Diphenoxo-Bridged Copper(ii) Complexes of Reduced Schiff Base Ligands as Functional Models for Catechol Oxidase
Bellam Sreenivasulu AA Department of Chemistry, 3 Science Drive 3, National University of Singapore, 117543, Singapore. Email: chmsb@nus.edu.sg
Australian Journal of Chemistry 62(9) 968-979 https://doi.org/10.1071/CH09263
Submitted: 2 May 2009 Accepted: 25 June 2009 Published: 17 September 2009
Abstract
The design and development of synthetic analogues for the active dicopper(ii) sites of catechol oxidase, with the help of binucleating ligands in particular, is an attractive strategy to generate relevant information on structure–function relationships. Dicopper(ii) complexes of different yet closely related series of reduced Schiff base ligands (N-(2-hydroxybenzyl)-amino acids; N-(2-hydroxybenzyl)-amino amides, N-(2-hydroxybenzyl)-aminomethane or ethanesulfonic acids, and N-(2-hydroxy-5-substituted-benzyl)-cyclopentane or hexanecarboxylic acids) derived from various substituted salicylaldehydes and natural or unnatural amino acids or amides explored as functional models for the Type 3 copper enzyme catecholase oxidase are reviewed in the present paper.
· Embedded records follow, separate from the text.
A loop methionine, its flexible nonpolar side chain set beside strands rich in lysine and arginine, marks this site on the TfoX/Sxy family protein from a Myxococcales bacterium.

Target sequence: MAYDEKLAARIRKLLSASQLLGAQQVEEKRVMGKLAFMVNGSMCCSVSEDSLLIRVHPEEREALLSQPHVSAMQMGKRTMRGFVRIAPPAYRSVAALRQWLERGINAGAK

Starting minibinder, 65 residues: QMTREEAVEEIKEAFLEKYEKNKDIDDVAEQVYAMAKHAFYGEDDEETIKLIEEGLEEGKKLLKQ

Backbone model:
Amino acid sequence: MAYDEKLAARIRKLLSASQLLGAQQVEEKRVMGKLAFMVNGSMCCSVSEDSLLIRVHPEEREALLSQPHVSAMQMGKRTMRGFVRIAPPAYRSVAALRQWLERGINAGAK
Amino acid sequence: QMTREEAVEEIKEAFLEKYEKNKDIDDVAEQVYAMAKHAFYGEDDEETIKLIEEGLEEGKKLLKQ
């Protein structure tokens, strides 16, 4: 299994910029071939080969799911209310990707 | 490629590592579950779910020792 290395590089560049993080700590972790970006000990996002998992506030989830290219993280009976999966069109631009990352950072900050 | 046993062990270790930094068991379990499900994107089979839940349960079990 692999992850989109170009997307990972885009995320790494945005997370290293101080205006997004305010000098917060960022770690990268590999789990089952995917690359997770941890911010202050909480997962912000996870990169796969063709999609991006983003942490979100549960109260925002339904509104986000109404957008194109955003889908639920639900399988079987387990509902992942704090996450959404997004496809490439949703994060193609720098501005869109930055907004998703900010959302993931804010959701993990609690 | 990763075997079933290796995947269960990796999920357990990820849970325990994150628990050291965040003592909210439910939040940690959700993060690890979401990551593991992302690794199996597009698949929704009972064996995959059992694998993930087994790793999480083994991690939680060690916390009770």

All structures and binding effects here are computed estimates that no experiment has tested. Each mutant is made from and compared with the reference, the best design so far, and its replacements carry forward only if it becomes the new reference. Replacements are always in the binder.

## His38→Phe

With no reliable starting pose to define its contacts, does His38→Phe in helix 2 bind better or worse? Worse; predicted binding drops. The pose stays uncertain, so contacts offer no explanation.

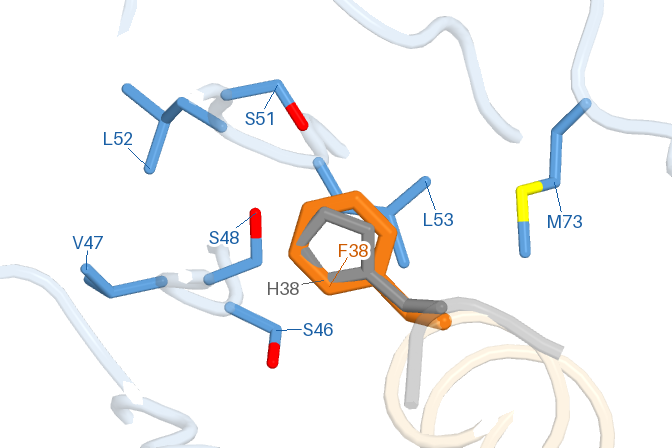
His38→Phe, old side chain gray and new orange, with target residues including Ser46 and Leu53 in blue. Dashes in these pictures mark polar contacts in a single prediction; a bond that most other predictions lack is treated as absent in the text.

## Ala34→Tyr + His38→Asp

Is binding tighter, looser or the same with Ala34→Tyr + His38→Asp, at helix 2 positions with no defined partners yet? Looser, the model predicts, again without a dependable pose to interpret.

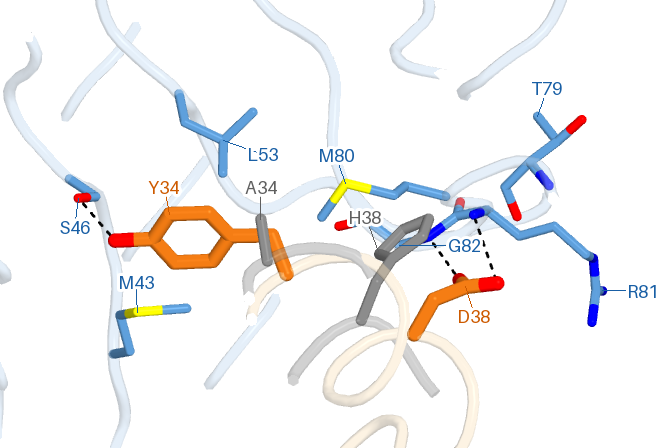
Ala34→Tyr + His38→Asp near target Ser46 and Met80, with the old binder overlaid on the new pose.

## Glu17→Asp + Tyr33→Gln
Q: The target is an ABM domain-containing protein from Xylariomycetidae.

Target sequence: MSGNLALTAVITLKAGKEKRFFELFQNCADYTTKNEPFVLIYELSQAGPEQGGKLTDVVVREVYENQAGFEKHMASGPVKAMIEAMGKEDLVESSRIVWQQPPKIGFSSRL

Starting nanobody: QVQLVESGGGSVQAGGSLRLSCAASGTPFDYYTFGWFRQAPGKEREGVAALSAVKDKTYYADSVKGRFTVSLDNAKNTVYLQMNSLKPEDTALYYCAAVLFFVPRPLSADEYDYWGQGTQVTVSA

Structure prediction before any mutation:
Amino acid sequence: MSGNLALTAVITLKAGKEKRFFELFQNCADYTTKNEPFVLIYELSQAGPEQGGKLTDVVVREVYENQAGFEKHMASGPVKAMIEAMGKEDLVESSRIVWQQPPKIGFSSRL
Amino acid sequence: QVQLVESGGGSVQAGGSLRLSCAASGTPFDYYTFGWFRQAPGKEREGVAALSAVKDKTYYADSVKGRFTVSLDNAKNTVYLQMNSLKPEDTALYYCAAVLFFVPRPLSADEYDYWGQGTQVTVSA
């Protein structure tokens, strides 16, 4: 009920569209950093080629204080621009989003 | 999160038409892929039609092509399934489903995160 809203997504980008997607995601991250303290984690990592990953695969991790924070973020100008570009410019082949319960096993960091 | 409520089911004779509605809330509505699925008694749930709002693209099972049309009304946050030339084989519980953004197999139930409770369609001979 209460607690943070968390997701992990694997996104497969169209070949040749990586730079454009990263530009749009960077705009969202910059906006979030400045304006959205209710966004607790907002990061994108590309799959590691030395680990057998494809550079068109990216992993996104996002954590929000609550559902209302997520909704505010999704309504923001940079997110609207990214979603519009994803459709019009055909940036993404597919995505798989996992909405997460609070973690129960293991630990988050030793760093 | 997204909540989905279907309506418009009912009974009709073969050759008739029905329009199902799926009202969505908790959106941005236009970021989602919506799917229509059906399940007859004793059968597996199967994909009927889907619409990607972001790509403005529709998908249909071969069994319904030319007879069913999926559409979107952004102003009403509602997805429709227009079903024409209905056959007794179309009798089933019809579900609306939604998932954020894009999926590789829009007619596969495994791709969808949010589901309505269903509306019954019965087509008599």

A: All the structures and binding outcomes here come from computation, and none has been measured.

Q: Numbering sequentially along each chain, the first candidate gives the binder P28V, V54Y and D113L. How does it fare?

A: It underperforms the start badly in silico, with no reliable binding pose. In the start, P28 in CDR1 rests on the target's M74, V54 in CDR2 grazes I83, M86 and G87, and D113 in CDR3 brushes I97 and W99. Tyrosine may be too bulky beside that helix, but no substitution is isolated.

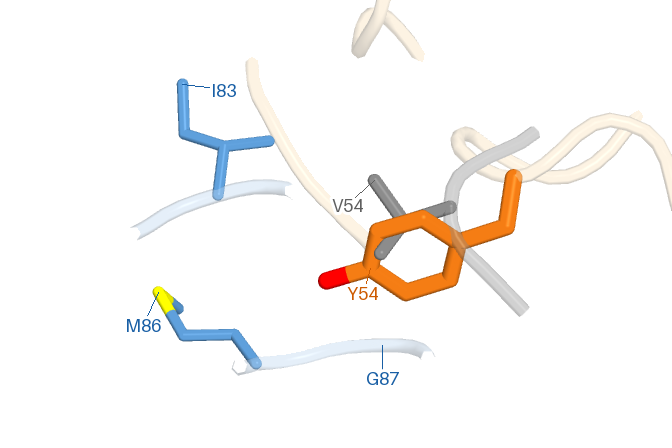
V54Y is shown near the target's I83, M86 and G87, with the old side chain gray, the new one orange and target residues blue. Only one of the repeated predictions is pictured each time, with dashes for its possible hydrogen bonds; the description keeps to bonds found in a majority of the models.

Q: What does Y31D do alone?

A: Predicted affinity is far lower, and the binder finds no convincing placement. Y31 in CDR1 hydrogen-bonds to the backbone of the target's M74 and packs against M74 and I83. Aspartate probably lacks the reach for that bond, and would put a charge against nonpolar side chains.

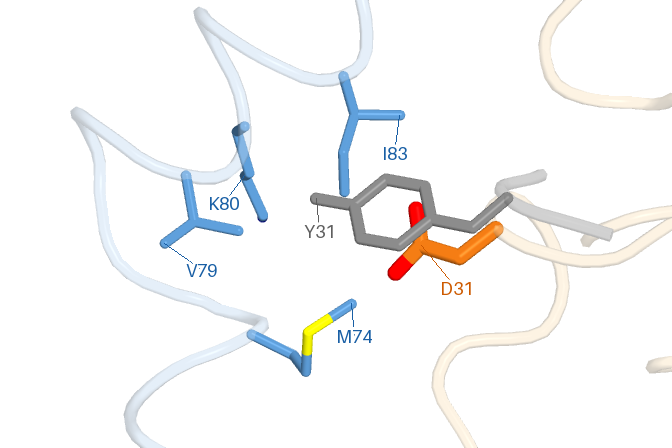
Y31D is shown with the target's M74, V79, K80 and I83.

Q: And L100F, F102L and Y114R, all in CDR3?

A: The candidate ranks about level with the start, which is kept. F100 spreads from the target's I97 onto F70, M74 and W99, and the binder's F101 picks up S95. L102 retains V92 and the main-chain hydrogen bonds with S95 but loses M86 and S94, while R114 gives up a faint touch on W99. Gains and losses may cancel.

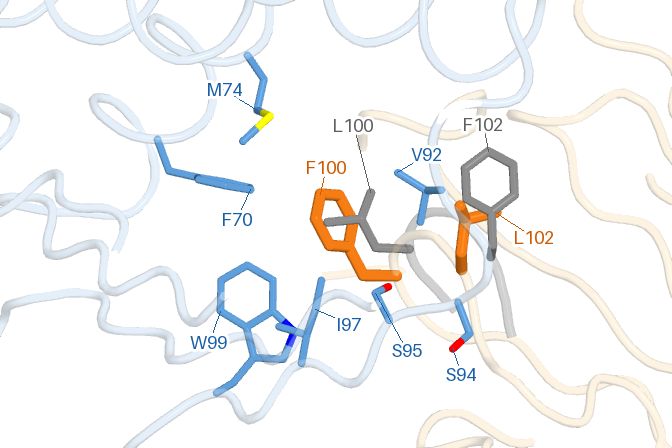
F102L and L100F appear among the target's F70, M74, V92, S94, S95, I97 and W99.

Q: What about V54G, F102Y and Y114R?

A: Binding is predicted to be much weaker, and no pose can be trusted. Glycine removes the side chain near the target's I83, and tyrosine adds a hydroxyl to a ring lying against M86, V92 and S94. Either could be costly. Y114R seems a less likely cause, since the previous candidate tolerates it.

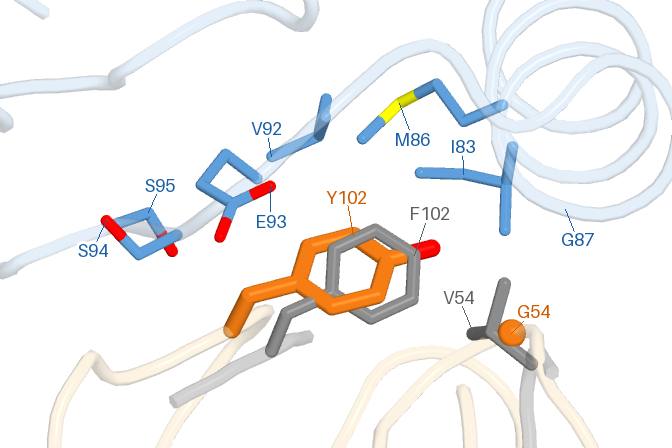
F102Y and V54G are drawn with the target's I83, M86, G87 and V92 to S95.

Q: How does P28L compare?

The catalytic activity of different series of dicopper(ii) complexes to oxidize the model substrate 3,5-di-tert-butylcatechol to the corresponding 3,5-di-tert-butylquinone is discussed with respect to the various ligand properties such as the length and chelating ability of the amino acid side-arm of the ligands, conformation of the ligand, nature of the donor groups on the amino acid backbone and role of different para-substituents. This article provides a short review summarizing the trend observed in the catecholase activity of different series of dicopper(ii) complexes investigated in our laboratory.
Acknowledgements
This research work was carried out in the research laboratory of Professor Jagadese J. Vittal and the financial support from the National University of Singapore (Grant No. R-143–000–252–112) and from National Science Foundation of China (20125104, 20490210) is gratefully acknowledged. It is a pleasure to thank Professor Vittal for all his support, and also to thank other coworkers who have made an excellent contribution to this research; their names are given in the references.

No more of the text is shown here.